A pocket-sized ultrasound scanner powered by a smartphone performed comparably to a cart-based scanner for lung imaging at the point of care in patients with COVID-19, according to a study published on September 21 in Ultrasound in Medicine and Biology.
In the head-to-head study, a team of Italian authors compared a conventional, portable cart-based ultrasound scanner with a pocket-sized device for point-of-care ultrasound (POCUS) of COVID-19 patients. The smaller -- and cheaper -- system adequately visualized pulmonary regions of patients with COVID-19.
The findings are good news in a pandemic rife with medical equipment shortages.
"Our study confirms the possibilities of portable pocket-sized ultrasound imaging of the lung in COVID-19 patients," wrote the authors, led by Dr. David Bennett from the University Hospital of Siena in Siena, Italy.
Lung ultrasound has repeatedly proved its usefulness as a tool to diagnose and monitor patients with COVID-19. While prior studies on the topic have used portable ultrasound systems, no research has directly compared the performance of pocket-sized ultrasound systems with larger scanners for COVID-19 imaging.
In the latest study, clinicians performed lung ultrasound scans on 18 patients hospitalized with COVID-19 at the University Hospital of Siena. The patients were all symptomatic, tested positive for SARS-CoV-2, and had radiologic evidence of interstitial pneumonia.

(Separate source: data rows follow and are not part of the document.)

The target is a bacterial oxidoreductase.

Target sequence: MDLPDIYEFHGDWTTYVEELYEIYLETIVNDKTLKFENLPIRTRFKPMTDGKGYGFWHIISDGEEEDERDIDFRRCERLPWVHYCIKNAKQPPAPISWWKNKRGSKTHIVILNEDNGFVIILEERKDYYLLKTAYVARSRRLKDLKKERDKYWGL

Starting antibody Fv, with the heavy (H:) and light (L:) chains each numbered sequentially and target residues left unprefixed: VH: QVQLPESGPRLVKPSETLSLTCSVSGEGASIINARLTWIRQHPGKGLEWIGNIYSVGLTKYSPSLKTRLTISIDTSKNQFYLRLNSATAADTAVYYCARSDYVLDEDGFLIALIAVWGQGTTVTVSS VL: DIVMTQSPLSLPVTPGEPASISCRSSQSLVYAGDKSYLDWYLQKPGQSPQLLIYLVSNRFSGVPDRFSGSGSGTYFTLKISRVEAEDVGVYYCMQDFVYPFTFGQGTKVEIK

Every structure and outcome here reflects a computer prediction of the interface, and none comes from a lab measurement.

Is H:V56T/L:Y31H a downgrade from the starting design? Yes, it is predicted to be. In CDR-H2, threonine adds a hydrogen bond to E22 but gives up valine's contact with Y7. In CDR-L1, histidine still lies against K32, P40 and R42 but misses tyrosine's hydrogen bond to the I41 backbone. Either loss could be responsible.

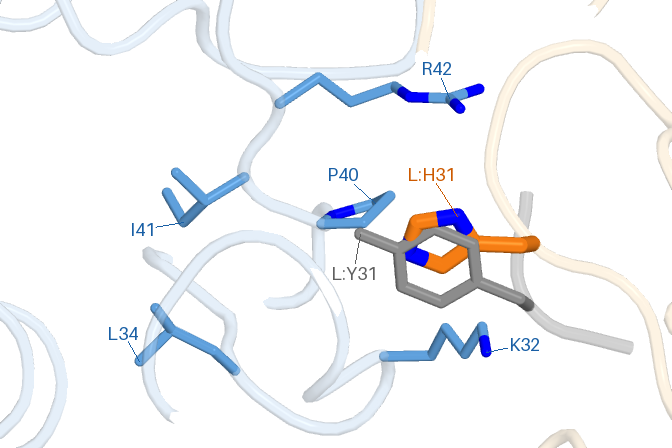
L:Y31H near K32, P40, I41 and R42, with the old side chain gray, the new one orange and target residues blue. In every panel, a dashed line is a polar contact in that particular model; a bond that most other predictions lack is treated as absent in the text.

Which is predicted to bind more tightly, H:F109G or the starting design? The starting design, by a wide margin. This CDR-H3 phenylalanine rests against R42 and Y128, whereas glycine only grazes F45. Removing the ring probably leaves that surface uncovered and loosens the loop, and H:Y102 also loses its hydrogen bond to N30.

Clinicians scanned the patients using two ultrasound systems: (1) Venue Go by GE Healthcare, a cart-based system with built-in artificial intelligence capabilities, and (2) Butterfly iQ by Butterfly Network, a pocket-sized system powered by a smartphone that uses a silicon chip instead of a piezoelectric crystal.

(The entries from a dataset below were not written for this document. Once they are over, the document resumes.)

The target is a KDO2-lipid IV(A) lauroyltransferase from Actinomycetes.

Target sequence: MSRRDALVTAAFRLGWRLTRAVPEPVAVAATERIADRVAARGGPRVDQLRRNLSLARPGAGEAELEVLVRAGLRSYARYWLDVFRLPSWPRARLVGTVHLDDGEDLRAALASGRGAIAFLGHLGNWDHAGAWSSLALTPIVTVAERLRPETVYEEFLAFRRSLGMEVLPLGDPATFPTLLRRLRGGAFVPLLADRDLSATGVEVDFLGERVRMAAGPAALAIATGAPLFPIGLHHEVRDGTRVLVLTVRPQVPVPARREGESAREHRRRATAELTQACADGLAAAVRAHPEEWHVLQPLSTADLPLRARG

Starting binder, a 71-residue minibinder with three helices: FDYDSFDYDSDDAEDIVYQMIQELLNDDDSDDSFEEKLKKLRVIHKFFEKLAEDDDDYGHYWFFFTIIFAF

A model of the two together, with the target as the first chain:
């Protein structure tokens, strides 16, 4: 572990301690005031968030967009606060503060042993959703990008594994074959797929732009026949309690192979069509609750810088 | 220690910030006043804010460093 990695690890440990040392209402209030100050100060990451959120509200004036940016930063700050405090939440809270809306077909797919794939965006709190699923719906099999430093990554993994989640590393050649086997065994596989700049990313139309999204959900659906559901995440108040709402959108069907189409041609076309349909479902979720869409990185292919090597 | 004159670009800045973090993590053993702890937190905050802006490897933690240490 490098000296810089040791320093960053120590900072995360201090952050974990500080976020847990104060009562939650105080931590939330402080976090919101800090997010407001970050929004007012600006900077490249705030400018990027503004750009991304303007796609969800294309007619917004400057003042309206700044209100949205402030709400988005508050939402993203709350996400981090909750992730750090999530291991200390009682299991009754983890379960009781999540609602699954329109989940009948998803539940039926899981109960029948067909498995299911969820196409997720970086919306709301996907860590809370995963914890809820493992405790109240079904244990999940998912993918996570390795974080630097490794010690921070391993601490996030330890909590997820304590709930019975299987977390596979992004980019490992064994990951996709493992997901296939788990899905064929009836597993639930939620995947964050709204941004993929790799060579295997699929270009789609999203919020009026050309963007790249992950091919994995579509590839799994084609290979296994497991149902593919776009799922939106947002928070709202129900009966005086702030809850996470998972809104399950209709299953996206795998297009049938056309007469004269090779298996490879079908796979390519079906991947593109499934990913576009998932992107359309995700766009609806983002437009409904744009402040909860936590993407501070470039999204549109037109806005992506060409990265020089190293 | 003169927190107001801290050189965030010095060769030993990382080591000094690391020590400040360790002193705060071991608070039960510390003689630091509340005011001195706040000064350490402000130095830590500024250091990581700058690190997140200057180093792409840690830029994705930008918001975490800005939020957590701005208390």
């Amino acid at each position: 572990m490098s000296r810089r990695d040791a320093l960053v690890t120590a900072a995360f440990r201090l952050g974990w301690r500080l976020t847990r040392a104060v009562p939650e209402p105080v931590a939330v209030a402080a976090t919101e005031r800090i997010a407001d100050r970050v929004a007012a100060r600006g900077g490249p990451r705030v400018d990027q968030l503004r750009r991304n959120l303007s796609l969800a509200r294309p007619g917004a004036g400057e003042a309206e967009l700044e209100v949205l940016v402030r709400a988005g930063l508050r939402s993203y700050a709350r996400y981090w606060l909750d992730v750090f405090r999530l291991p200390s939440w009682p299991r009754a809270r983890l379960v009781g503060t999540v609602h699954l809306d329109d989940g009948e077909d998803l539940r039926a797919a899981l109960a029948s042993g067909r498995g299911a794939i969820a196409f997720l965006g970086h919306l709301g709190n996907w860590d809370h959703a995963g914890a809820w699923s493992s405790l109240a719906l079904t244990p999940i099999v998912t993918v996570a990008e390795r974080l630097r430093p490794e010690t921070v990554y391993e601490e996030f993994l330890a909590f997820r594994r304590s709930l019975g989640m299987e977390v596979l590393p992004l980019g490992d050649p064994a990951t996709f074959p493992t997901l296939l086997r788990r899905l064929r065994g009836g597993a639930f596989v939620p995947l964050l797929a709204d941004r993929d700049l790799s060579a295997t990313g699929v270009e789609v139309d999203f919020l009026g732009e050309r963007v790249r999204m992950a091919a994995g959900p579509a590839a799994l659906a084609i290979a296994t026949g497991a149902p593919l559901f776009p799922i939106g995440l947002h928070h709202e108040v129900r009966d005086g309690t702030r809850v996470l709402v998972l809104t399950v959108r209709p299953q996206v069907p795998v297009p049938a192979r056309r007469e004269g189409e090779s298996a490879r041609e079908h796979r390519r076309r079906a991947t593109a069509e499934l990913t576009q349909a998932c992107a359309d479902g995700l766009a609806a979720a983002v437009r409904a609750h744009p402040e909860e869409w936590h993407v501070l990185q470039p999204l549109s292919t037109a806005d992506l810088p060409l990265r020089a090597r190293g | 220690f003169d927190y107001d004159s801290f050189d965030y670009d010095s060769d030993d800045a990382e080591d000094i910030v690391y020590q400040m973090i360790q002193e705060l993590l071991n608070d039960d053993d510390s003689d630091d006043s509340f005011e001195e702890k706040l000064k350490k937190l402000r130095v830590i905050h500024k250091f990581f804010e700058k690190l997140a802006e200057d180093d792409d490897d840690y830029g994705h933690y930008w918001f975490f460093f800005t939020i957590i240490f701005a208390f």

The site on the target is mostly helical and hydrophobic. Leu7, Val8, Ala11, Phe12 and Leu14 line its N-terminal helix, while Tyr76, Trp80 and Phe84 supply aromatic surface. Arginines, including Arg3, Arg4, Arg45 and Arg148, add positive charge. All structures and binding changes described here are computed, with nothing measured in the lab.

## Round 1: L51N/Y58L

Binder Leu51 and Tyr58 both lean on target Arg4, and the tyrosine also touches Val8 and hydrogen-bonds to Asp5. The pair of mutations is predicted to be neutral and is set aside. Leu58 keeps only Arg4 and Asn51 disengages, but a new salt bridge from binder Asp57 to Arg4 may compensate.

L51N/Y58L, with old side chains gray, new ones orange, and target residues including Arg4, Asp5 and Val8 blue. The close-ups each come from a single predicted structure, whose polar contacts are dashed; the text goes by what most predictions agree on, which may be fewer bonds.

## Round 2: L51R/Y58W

The team used the scans to calculate patients' lung ultrasound scores, a proven method for quantifying pulmonary disease severity in patients with COVID-19. The scoring system works by assigning numerical scores of 0-3 to unique lung regions. Higher scores indicate worse disease severity.
The team found no significant difference between the two systems for patients' overall lung ultrasound scores. Lung scores obtained by both systems also correlated with patients' clinical severity.

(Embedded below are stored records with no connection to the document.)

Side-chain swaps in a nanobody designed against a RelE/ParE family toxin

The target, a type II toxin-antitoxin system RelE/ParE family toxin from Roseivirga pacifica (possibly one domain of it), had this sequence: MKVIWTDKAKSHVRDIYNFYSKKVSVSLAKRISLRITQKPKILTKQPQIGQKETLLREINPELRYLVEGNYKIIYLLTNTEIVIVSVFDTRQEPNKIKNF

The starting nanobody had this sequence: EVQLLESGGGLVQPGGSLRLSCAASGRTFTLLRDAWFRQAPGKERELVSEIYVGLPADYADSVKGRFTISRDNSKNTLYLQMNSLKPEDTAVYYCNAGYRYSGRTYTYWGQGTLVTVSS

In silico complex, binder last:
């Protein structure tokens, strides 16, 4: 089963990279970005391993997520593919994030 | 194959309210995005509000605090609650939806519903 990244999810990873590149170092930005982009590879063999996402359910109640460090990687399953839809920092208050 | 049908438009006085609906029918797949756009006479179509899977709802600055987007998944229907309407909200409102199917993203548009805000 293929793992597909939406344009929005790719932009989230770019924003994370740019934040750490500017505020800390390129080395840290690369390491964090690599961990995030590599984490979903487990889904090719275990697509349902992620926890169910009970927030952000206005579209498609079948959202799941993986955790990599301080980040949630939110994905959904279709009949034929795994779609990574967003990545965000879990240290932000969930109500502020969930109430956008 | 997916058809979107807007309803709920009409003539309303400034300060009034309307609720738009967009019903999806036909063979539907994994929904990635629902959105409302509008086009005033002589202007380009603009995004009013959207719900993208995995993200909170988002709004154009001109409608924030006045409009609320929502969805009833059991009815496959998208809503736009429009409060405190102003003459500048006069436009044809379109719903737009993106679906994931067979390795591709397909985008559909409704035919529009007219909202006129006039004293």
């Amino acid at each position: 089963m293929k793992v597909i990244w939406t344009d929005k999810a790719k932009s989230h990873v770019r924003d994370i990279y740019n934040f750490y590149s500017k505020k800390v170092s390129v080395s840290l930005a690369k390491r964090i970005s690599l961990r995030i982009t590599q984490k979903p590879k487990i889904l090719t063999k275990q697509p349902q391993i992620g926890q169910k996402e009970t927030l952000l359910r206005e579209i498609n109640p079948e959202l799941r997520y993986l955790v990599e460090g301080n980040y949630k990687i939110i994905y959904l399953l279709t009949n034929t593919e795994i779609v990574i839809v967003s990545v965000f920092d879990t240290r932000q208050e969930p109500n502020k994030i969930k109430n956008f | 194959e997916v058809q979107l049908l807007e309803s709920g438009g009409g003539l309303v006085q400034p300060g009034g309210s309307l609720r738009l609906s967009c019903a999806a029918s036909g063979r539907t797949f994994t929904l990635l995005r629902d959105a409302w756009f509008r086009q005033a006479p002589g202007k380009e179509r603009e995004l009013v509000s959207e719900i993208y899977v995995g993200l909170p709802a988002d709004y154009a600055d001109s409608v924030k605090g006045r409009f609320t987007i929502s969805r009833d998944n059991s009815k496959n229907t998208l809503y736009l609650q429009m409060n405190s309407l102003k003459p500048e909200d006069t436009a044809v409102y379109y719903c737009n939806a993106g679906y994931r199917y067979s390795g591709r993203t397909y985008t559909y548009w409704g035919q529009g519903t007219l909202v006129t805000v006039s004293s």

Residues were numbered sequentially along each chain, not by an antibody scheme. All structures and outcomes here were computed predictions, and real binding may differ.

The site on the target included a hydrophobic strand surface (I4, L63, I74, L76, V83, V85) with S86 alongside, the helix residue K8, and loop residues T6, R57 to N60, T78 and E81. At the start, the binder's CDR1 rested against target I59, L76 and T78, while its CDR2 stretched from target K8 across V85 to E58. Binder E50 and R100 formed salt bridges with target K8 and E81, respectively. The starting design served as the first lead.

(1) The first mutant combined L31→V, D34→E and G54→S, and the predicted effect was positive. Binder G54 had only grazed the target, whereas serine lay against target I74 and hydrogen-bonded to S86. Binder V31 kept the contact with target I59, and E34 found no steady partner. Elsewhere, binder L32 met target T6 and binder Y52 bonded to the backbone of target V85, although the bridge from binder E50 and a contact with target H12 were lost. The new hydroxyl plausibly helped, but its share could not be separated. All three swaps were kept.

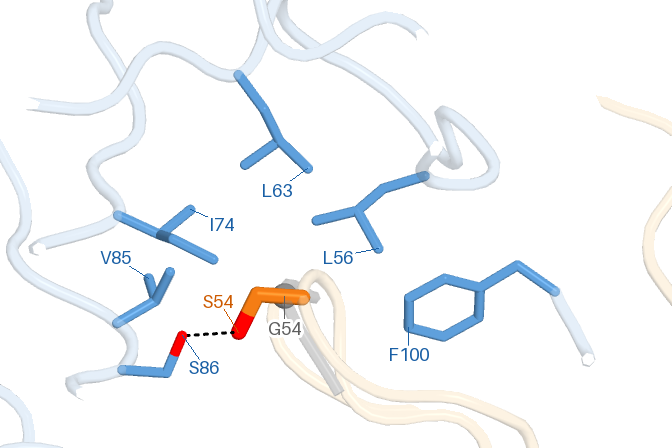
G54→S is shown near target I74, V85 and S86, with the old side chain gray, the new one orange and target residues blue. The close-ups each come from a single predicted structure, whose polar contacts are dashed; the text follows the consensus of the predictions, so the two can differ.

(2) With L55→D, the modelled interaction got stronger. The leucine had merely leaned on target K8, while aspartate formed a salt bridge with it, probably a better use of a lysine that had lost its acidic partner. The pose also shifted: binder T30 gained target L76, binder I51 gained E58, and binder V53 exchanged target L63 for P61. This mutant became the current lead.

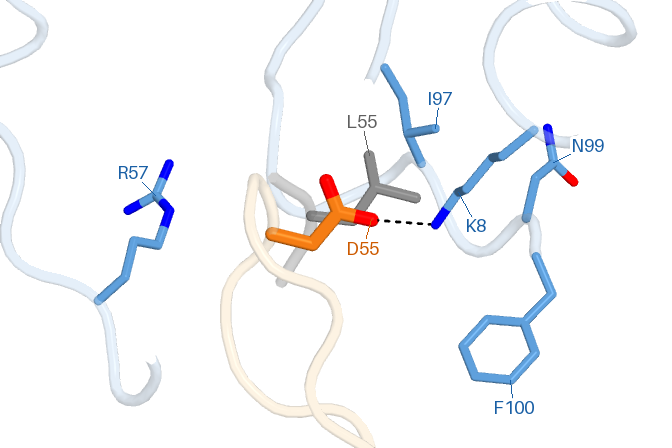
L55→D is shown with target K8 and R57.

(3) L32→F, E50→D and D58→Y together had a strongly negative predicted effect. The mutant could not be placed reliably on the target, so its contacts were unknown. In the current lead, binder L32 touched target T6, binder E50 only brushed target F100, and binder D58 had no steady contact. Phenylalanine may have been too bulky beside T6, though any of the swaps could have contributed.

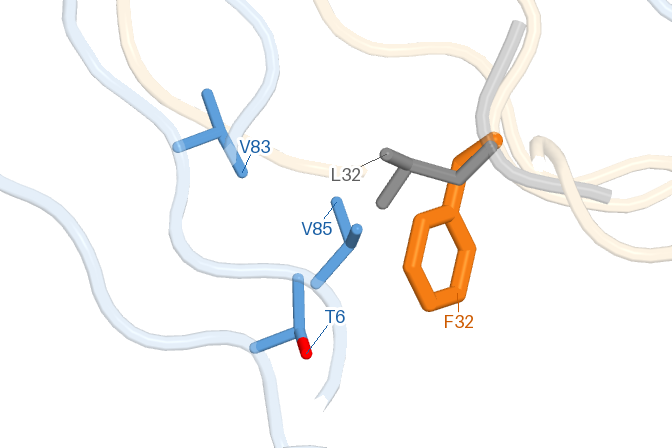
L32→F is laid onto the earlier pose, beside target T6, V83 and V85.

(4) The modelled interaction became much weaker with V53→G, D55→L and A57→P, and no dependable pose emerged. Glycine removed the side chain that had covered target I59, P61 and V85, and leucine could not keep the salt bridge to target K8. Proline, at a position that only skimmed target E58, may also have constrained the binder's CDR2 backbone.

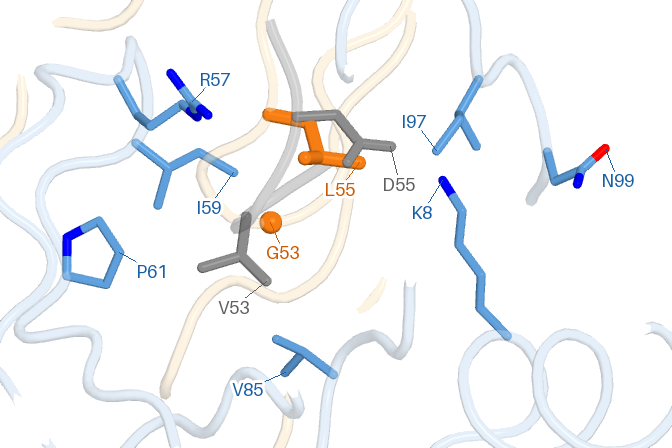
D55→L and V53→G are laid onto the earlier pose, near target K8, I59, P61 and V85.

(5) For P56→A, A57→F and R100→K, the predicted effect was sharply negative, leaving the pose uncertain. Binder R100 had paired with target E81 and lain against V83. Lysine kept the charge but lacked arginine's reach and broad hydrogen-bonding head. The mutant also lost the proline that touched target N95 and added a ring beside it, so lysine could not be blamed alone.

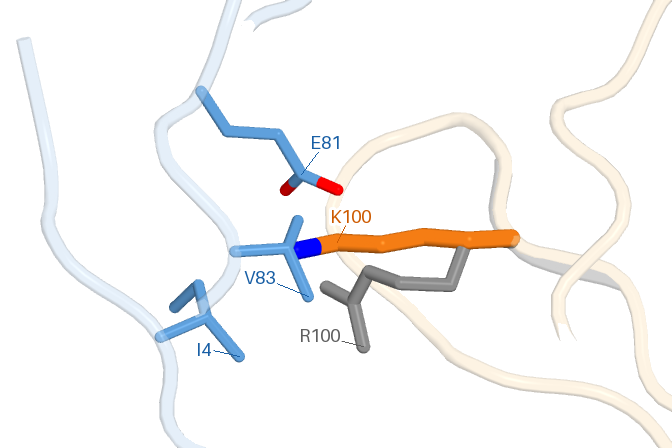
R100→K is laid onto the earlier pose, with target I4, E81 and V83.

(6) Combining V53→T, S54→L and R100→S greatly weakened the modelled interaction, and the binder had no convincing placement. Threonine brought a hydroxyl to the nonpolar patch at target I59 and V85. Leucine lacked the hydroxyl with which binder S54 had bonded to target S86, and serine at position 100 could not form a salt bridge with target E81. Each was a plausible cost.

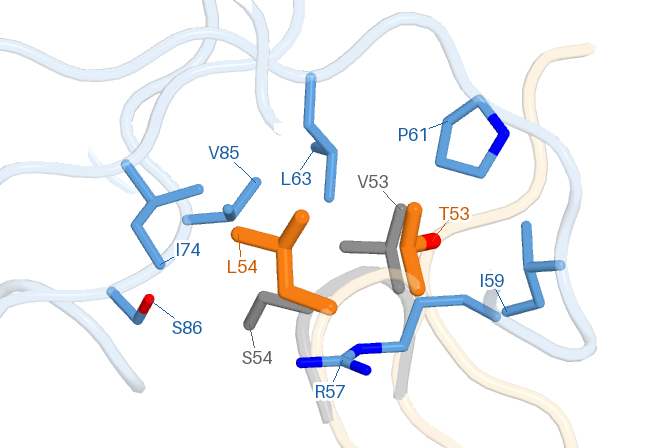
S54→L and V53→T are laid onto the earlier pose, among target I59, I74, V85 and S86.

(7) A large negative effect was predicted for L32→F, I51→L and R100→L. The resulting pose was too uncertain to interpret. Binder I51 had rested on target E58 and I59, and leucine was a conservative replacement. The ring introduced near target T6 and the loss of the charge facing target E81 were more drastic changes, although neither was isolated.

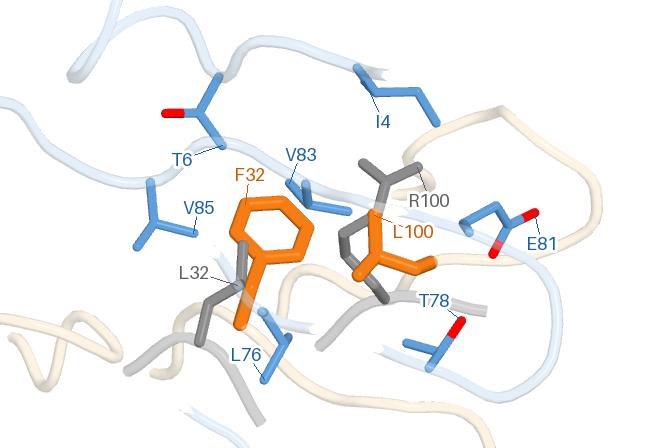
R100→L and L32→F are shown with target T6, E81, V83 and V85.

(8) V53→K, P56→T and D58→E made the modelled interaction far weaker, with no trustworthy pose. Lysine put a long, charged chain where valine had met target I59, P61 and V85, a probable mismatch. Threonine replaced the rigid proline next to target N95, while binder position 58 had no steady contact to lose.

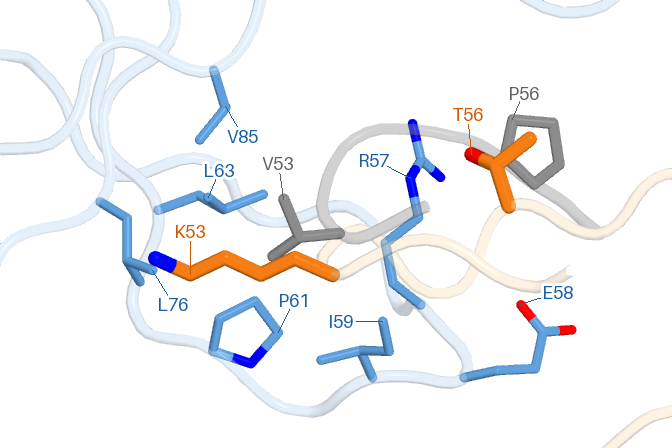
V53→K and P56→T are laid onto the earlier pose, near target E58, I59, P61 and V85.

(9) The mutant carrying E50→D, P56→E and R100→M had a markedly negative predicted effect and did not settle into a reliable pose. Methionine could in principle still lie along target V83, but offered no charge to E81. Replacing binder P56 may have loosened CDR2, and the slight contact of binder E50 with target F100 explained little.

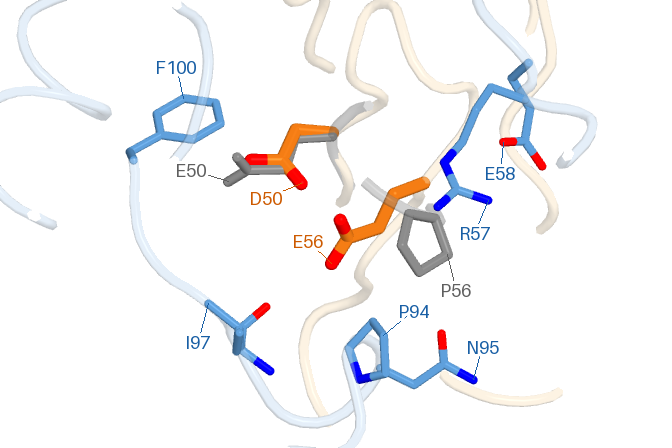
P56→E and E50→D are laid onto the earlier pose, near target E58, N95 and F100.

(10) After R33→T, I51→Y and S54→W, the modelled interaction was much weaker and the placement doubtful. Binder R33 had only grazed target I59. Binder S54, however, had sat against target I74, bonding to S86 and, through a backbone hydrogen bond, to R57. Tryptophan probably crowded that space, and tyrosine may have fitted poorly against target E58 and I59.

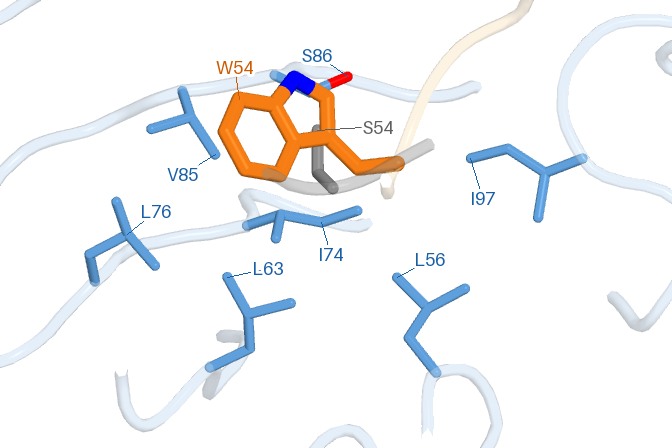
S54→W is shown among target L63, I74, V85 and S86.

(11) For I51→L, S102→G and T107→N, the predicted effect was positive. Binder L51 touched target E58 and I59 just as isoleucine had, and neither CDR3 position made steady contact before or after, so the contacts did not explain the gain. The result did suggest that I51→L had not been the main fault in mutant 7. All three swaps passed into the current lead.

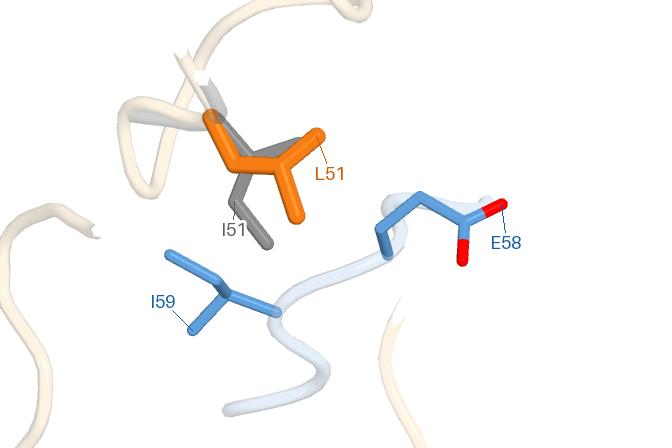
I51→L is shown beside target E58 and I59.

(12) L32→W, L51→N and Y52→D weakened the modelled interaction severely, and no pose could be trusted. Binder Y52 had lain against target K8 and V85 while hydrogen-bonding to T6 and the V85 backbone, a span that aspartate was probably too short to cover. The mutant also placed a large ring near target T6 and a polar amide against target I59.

In addition, the scores were comparable for most individual pulmonary regions, including the left and right side and vertical location. However, the team did find an 0.082 score difference between the systems for horizontal position, a statistically significant finding they deemed a "practically negligible difference in the posterior side of the thorax."
Further statistical analysis revealed a bias of -0.016 between the systems with very narrow limits of agreement.
"The results of the portable scanner were practically identical to the high-end scanner in the assessment of lung interstitial syndrome," the authors wrote.
While pocket-sized scanners are easy to carry and significantly cheaper than larger models, they also come with a number of drawbacks. Small systems tend to have limited battery life, reduced field of vision, and low penetration, the authors noted.
The authors also cautioned that POCUS should be used with clinical and physiological data for patients with COVID-19. However, they were also confident that pocket-sized systems could accurately assess lung lesions -- and do so more affordably than high-end scanners.
"These ultrasound scanners can play a decisive role when healthcare resources are scarce, during pandemics and in emergency situations, such as the present COVID-19 outbreak," the authors concluded.